Paul Heimann

Orientation-dependent phonon observation in single-crystalline aluminum nitride

In this study, we present a microspectroscopic investigation performed on different facets of a self-nucleated aluminum nitride (AlN) single crystal. We show that, apart from evaluating crystalline quality, Raman and Fourier transform infrared spectroscopy can provide means to detect the orientation of any AlN facet. Such local, nondestructive technique is very useful for selecting and evaluating samples of single crystalline AlN.

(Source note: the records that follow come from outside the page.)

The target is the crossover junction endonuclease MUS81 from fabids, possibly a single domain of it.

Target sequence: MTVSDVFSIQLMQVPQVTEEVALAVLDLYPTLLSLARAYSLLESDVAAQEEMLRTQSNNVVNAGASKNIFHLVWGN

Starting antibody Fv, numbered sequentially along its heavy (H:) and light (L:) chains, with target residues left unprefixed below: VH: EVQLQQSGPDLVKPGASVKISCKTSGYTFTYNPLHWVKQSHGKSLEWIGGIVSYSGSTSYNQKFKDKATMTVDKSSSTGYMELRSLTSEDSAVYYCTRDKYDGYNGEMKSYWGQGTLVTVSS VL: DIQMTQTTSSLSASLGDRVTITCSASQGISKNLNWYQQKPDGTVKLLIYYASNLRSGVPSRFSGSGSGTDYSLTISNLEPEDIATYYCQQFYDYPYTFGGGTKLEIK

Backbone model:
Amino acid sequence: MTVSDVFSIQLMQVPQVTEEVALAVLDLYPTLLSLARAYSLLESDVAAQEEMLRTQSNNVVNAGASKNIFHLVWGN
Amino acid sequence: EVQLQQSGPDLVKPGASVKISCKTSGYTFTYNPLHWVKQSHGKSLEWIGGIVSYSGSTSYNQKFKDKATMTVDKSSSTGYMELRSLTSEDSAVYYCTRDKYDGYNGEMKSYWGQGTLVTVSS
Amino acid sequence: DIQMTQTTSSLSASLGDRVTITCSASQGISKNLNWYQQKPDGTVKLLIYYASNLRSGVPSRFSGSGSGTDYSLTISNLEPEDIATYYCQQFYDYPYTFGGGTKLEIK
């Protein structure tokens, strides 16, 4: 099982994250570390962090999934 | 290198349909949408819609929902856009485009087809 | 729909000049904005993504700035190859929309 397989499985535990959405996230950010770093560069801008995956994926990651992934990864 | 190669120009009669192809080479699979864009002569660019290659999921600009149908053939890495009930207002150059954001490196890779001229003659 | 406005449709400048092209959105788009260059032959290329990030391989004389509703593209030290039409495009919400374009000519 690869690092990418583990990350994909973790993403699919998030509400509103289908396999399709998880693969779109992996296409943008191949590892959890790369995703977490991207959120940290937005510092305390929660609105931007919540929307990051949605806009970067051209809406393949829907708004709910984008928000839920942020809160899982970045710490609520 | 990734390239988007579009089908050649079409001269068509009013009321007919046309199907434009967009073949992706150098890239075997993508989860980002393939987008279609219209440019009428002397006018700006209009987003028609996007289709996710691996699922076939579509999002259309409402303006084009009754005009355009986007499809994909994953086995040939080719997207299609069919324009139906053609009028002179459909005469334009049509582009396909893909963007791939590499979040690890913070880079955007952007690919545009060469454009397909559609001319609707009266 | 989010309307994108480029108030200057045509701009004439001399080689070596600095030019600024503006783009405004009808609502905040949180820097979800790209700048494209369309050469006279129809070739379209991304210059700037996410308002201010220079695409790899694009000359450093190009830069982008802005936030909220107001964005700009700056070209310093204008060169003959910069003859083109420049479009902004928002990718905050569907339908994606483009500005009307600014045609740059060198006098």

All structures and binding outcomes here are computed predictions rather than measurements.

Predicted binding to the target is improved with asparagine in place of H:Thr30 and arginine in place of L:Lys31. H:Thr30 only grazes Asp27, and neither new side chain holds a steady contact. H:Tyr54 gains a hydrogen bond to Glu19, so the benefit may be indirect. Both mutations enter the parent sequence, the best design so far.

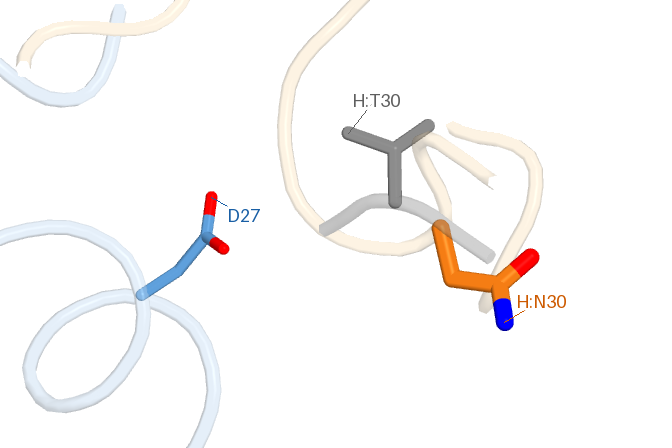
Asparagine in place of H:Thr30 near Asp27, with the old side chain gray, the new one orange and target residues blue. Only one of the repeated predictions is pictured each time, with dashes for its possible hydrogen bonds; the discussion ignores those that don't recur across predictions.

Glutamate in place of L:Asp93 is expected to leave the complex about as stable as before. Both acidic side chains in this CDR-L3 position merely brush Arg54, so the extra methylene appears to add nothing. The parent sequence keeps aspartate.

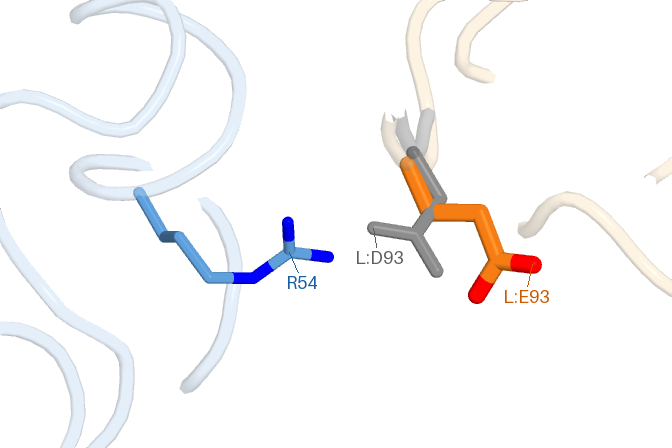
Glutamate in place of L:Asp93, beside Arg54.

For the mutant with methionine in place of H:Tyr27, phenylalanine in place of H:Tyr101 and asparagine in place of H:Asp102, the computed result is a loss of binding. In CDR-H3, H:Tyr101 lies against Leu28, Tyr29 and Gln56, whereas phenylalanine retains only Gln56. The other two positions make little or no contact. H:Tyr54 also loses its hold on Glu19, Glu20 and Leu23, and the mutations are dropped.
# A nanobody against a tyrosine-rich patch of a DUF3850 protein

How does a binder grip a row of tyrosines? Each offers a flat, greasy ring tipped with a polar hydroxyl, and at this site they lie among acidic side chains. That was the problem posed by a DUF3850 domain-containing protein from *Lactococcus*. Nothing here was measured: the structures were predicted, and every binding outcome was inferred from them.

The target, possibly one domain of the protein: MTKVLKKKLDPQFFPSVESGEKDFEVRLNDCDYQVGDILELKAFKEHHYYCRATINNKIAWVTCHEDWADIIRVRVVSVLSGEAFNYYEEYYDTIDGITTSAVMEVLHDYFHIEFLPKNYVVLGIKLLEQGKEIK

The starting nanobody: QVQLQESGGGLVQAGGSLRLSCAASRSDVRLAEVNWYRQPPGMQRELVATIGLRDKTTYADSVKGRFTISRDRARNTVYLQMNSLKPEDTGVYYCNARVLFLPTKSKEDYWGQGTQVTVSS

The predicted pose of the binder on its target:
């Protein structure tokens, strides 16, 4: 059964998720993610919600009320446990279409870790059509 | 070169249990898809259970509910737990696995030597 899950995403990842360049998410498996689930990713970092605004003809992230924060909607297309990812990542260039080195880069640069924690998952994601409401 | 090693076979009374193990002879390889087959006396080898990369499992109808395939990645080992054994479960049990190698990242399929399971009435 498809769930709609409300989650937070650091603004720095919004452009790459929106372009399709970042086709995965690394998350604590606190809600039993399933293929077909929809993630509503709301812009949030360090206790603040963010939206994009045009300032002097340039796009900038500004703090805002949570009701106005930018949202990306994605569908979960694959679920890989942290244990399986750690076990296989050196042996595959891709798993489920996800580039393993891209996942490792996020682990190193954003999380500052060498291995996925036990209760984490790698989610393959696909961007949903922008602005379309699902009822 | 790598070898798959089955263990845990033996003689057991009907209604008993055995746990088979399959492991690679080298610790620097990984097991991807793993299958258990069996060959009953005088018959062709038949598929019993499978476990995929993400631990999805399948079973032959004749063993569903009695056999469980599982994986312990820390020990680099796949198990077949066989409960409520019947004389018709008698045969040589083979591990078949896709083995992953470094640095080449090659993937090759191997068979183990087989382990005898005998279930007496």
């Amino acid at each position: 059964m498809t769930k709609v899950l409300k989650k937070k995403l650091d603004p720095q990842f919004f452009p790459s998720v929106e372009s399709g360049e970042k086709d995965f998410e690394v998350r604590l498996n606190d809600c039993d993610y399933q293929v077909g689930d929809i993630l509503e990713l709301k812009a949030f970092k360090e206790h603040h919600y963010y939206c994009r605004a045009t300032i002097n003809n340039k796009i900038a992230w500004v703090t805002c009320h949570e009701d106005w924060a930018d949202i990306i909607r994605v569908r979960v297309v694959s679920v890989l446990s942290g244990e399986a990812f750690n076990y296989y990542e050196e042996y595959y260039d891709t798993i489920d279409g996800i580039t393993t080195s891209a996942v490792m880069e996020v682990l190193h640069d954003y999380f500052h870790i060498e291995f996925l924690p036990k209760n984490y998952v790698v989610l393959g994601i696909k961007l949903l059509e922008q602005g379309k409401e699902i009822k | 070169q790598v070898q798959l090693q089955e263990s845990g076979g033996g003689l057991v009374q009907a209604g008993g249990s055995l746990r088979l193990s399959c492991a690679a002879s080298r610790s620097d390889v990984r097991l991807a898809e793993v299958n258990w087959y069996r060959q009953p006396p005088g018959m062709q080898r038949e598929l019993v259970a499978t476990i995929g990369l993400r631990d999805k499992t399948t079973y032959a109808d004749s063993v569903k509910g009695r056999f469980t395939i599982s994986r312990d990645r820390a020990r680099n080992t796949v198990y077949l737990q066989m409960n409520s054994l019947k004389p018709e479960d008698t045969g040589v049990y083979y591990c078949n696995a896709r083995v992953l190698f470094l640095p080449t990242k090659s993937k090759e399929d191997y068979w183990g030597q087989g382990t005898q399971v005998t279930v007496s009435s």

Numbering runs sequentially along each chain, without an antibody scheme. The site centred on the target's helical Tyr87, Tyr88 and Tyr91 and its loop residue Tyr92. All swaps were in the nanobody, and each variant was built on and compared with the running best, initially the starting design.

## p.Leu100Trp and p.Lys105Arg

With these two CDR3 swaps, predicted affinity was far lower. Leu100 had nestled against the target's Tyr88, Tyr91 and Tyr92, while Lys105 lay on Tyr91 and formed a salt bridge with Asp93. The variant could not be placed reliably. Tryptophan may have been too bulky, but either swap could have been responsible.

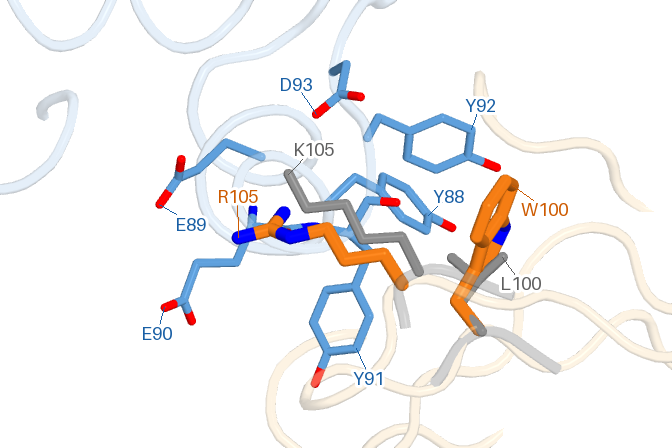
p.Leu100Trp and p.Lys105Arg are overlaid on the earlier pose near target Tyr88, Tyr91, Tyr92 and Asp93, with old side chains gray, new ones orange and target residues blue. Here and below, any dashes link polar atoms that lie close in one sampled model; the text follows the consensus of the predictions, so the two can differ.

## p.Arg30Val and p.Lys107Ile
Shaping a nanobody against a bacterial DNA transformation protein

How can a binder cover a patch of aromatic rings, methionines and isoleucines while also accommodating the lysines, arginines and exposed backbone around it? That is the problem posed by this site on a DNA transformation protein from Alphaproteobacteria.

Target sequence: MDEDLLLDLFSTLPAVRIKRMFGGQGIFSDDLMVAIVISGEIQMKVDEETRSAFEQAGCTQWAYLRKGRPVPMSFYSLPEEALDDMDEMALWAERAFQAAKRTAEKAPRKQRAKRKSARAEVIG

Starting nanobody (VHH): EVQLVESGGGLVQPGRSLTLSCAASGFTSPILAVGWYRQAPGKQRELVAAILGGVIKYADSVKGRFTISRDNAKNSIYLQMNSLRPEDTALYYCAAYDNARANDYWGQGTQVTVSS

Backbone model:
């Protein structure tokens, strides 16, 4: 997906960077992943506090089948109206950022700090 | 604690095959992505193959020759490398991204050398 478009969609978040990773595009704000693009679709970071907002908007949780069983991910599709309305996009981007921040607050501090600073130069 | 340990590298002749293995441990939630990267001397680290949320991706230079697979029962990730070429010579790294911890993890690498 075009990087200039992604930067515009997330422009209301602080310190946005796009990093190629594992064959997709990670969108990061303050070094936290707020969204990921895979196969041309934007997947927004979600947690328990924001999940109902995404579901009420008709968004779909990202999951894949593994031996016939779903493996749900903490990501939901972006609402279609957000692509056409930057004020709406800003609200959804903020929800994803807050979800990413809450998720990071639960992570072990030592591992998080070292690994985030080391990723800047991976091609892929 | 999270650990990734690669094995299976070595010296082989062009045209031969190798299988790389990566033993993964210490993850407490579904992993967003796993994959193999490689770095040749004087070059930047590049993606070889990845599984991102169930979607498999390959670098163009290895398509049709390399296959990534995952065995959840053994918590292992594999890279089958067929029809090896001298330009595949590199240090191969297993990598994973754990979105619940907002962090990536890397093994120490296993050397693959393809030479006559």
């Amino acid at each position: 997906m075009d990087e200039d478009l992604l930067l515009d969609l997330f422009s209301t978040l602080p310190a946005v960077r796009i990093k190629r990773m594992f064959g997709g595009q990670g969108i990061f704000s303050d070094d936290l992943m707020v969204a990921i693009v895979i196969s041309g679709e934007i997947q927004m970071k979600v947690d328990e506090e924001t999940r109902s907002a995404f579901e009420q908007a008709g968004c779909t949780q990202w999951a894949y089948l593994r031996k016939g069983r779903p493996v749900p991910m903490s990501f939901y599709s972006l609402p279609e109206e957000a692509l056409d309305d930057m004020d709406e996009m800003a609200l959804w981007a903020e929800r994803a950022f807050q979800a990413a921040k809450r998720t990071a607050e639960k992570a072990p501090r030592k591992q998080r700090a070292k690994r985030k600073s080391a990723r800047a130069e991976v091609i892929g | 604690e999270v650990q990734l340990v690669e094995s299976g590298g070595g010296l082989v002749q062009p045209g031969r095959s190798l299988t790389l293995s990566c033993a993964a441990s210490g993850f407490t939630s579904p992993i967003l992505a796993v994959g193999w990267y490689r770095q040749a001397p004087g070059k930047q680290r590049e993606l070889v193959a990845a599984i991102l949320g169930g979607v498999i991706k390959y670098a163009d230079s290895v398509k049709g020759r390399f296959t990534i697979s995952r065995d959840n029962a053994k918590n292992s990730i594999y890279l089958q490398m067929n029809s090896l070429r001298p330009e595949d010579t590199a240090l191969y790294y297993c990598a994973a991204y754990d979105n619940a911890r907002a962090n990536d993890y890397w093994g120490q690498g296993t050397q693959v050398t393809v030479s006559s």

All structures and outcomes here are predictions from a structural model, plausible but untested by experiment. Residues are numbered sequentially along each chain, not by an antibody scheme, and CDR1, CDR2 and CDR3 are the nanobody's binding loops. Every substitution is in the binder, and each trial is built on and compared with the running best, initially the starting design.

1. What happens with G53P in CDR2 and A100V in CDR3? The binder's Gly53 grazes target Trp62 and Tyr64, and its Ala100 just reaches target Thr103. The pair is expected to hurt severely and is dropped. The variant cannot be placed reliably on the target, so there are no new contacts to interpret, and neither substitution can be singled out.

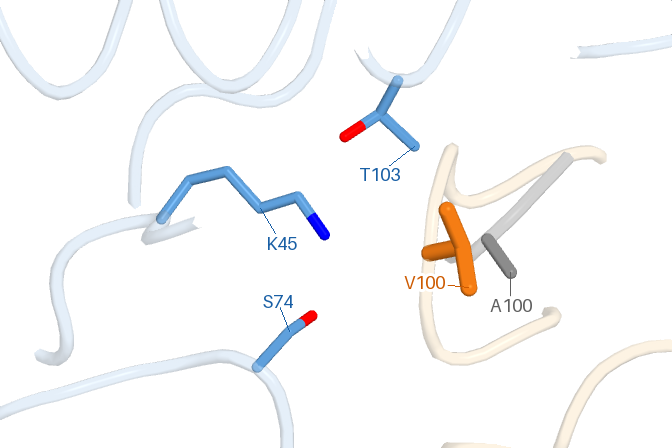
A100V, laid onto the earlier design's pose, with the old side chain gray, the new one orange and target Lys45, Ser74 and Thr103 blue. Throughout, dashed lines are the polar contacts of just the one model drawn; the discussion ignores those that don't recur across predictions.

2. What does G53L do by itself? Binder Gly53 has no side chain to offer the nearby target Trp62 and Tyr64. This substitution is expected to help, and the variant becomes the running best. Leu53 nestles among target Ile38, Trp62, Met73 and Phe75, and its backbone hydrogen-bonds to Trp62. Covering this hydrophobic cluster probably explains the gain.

Seeded Growth of AlN on (0001)-Plane 6H-SiC Substrates

Aluminum nitride (AlN) is a promising substrate material for epitaxy of Al-rich III-nitrides to be employed, e.g., in deep-UV optoelectronic and high-power microwave devices. In this context, preparation of bulk AlN crystals by physical vapor transport (PVT) appears to be of most importance. In this work, seeded growth of AlN on (0001)-plane 6H-SiC substrates was investigated. SiC substrates with a diameter of 15 mm were used. AlN layers with thicknesses up to 3 mm were deposited at growth rates in the range of 10 to 40 μm/hour. Such templates provide large-area seeds, but they are often cracked, especially at thicknesses below 1mm. Besides cracks, other defects from the SiC seed propagate into the AlN layer and subsequently into the bulk AlN crystal. That is why, the aim of this work is to assess structural quality and defect content in thick AlN templates grown on (0001) plane SiC substrates. An optimum thickness-quality, the most appropriate growth stage for further use of the AlN template as a seed for subsequent PVT growth of bulk AlN growth, will be provided. We found that low growth rates mitigate crack propagation; slow cooling as well as optimization of the thermal field inside the crucible can prevent formation of new cracks after growth.

Polarization-dependent below band-gap optical absorption of aluminum nitride bulk crystals

The polarization dependence of the below band-gap optical absorption of aluminum nitride (AlN) is investigated in detail using cuts of bulk single crystals grown by physical vapor transport. We show that optical absorption at 445nm (2.8eV) features a polarization-dependent transition which is strongest for P⊥c, while optical absorption in the range of 250–320nm (4–5eV) features a transition which is strongest for P∥c. Such information may aid in understanding the nature of the underlying electronic transitions and subsequently decreasing unwanted blue/UV optical absorption in AlN.